Pronoun Tips


There are a few specific tips, a few common errors when it comes to pronouns that I very often see as a writing instructor. Now, the first tip is that you will always want to avoid the second person in your scholarly writing. Now, the second person are the words “you”, “your”, “yours”, “yourself”, any word like that. It’s just a little too casual for scholarly writing. So instead of saying something like, “I’m going to tell you about childhood obesity,” that just sounds very conversational. It sounds like I’m sitting down to lunch with you and I’m going to tell you about childhood obesity. In scholarly writing you want to be a little more – a little more formal than that. So it would be better to remove the second person and say something like, “This paper is about childhood obesity.” So that is tip number one, avoid the second person.
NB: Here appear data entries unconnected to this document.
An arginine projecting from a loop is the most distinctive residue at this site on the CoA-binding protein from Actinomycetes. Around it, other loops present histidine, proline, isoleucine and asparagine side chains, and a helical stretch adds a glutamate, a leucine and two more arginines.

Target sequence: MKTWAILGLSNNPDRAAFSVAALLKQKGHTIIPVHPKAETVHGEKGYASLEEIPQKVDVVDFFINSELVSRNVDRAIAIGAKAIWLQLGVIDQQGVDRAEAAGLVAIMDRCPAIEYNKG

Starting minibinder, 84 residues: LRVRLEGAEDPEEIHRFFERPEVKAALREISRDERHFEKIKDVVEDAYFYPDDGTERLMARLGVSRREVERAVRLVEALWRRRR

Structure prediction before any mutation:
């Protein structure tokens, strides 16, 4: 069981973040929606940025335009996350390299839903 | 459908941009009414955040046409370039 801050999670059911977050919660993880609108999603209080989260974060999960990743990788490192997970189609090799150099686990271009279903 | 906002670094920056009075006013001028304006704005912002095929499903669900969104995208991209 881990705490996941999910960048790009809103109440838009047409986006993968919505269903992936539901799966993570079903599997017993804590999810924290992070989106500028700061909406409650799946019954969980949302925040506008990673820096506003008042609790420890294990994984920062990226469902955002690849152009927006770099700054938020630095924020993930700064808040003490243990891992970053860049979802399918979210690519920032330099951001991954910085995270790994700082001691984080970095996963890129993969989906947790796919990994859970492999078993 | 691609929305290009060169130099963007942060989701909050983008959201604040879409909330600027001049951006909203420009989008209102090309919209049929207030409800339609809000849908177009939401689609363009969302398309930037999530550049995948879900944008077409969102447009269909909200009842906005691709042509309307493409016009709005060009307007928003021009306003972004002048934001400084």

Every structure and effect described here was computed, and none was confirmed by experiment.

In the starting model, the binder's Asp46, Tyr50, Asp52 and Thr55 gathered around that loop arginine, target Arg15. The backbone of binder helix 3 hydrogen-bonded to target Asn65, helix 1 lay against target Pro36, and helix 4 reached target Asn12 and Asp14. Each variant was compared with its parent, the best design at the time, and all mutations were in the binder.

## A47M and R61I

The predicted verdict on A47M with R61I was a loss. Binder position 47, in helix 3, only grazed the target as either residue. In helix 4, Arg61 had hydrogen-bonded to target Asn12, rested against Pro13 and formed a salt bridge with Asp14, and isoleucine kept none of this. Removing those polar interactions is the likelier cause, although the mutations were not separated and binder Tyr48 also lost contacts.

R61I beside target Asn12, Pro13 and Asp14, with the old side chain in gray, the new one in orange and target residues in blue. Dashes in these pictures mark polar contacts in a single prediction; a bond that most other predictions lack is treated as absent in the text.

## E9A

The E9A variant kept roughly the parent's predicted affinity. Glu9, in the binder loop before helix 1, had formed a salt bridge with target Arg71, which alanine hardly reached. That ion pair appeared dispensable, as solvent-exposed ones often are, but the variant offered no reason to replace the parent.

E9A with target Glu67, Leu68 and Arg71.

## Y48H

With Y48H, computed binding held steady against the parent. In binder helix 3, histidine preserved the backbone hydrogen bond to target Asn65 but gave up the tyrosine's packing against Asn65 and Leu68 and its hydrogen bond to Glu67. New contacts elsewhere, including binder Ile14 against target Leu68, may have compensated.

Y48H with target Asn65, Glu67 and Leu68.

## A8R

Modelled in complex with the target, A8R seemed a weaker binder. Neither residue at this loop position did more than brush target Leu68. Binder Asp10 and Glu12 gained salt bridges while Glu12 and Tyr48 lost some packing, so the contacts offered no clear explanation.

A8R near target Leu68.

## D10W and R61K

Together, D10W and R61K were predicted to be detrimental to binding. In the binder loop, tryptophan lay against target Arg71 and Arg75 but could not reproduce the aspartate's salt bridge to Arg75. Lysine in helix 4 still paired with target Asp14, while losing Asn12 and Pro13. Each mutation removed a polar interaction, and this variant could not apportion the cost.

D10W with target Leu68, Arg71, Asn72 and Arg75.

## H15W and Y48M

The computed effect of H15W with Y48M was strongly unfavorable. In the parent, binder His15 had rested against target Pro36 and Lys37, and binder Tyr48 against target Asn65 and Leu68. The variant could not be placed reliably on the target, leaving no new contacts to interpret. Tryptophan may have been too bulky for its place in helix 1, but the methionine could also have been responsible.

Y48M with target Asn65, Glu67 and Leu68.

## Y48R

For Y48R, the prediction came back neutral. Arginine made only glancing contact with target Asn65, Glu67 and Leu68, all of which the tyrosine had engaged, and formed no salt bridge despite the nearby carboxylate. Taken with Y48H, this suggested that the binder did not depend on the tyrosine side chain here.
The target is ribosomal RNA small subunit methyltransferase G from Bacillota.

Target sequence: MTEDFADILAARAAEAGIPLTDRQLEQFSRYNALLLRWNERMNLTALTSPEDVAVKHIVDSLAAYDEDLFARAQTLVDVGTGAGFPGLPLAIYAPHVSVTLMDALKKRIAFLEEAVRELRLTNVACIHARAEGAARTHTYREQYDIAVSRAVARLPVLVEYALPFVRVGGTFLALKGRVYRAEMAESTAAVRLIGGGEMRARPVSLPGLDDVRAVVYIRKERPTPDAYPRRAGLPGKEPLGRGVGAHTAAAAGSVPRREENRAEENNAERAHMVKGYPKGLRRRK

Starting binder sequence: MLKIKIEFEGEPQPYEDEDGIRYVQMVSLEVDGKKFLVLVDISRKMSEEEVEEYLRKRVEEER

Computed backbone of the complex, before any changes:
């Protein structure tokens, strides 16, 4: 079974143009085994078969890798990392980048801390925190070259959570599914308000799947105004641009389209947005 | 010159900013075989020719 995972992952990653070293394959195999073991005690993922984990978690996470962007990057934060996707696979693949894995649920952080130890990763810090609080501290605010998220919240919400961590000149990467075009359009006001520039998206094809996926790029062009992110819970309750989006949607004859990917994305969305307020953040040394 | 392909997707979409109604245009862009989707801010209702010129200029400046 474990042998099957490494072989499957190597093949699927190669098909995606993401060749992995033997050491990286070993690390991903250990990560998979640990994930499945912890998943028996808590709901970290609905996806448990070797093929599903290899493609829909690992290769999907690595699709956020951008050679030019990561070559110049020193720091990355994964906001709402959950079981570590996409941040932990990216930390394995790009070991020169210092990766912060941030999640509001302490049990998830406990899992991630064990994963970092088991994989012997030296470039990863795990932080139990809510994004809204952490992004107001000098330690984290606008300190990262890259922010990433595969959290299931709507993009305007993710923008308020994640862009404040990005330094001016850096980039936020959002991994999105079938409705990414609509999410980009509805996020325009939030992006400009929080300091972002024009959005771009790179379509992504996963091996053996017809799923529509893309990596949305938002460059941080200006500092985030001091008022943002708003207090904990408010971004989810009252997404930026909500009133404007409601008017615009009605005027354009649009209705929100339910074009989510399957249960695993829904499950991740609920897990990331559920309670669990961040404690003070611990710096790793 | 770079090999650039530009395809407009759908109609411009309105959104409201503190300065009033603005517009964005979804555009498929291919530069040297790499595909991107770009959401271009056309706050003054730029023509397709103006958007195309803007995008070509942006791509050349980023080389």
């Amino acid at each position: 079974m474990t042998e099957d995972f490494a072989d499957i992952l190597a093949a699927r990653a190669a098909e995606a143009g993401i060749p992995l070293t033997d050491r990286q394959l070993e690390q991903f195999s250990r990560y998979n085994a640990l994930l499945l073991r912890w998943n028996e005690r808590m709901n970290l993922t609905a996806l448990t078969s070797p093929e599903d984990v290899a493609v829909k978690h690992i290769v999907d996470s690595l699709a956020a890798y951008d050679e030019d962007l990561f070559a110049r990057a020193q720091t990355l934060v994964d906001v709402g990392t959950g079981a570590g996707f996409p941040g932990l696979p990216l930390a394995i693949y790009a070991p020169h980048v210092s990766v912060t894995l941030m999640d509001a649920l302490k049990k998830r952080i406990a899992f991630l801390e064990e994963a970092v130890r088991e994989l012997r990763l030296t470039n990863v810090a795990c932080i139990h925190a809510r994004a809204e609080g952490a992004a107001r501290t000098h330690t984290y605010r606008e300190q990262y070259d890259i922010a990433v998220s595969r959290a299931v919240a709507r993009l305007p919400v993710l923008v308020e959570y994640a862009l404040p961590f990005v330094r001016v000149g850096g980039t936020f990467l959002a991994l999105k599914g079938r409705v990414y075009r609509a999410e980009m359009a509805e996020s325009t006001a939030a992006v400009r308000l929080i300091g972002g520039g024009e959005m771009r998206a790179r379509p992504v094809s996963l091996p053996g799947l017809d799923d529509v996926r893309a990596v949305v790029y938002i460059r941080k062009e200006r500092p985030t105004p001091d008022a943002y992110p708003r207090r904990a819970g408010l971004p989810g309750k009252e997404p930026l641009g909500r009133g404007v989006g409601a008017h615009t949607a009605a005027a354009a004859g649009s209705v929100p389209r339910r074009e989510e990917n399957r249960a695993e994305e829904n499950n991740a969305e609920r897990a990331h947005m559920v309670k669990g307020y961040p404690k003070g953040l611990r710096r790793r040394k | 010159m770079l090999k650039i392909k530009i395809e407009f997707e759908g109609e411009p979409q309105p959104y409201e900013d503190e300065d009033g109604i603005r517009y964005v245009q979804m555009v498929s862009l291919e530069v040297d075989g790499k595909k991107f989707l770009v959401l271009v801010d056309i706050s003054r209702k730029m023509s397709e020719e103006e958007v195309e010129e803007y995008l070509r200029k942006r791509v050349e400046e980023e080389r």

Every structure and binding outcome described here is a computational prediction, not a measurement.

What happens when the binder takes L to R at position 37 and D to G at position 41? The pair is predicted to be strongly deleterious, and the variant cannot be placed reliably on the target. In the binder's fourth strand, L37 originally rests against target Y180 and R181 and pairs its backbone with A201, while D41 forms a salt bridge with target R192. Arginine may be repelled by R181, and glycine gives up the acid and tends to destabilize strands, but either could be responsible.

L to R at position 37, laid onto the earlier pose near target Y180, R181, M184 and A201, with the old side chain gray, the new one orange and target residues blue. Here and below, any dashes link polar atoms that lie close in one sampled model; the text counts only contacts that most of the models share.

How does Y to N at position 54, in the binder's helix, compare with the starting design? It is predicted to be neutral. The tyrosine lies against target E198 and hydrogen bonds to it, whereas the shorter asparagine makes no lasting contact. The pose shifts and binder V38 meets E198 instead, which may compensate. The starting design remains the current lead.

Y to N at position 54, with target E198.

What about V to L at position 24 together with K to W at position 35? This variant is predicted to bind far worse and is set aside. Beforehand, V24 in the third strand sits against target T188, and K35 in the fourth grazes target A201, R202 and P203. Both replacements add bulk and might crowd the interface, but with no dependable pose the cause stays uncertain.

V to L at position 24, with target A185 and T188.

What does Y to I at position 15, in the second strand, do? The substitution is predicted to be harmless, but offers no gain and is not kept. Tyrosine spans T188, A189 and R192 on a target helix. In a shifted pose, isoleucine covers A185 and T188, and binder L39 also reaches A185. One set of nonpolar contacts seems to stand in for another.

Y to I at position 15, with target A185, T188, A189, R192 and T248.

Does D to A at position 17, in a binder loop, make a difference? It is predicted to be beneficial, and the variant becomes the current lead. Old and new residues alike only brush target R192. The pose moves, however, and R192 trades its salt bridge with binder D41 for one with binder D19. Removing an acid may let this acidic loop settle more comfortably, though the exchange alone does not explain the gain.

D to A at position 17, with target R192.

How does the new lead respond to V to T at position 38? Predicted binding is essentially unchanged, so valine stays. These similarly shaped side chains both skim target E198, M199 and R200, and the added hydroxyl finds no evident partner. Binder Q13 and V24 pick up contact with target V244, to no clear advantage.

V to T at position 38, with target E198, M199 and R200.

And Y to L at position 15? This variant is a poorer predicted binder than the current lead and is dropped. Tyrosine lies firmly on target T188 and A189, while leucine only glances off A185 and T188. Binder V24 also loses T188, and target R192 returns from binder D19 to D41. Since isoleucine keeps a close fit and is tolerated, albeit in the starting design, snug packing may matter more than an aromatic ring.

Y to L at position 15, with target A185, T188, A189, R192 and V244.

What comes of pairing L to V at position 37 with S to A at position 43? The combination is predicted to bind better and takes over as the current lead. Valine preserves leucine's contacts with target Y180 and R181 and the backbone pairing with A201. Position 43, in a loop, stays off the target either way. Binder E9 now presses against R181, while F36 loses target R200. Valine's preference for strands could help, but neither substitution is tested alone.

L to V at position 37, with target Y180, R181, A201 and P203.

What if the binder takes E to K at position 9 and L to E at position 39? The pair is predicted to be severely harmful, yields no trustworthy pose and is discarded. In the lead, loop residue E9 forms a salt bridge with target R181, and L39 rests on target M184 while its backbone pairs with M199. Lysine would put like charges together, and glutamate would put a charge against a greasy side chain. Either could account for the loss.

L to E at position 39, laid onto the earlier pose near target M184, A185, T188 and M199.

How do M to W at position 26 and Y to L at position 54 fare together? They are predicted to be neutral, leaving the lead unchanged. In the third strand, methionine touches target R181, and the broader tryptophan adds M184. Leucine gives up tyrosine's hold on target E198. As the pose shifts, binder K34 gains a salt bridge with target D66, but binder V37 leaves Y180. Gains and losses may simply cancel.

A few more pronoun tips on this page. In addition to avoiding the words “you”, “your”, “yours” and so on, you want to avoid the words “we”, “us”, and “our” except in a few specific circumstances. Per APA, you want to avoid using the words “we”, “us”, and “our” to refer to people in general or a specific group of people. In fact the only time it’s acceptable to use these words in an APA paper is in one of these team papers that students are sometimes assigned to. So if you and some of your classmates are assigned to a team and you are writing about your experience as a team, then it’s appropriate to use the first person, you can say, you know, “We delegated responsibilities and we set our deadline to have our research done by next week.” In that case it is appropriate to use the words “we,” “us,” and “our,” but otherwise, it’s a good idea to avoid doing so.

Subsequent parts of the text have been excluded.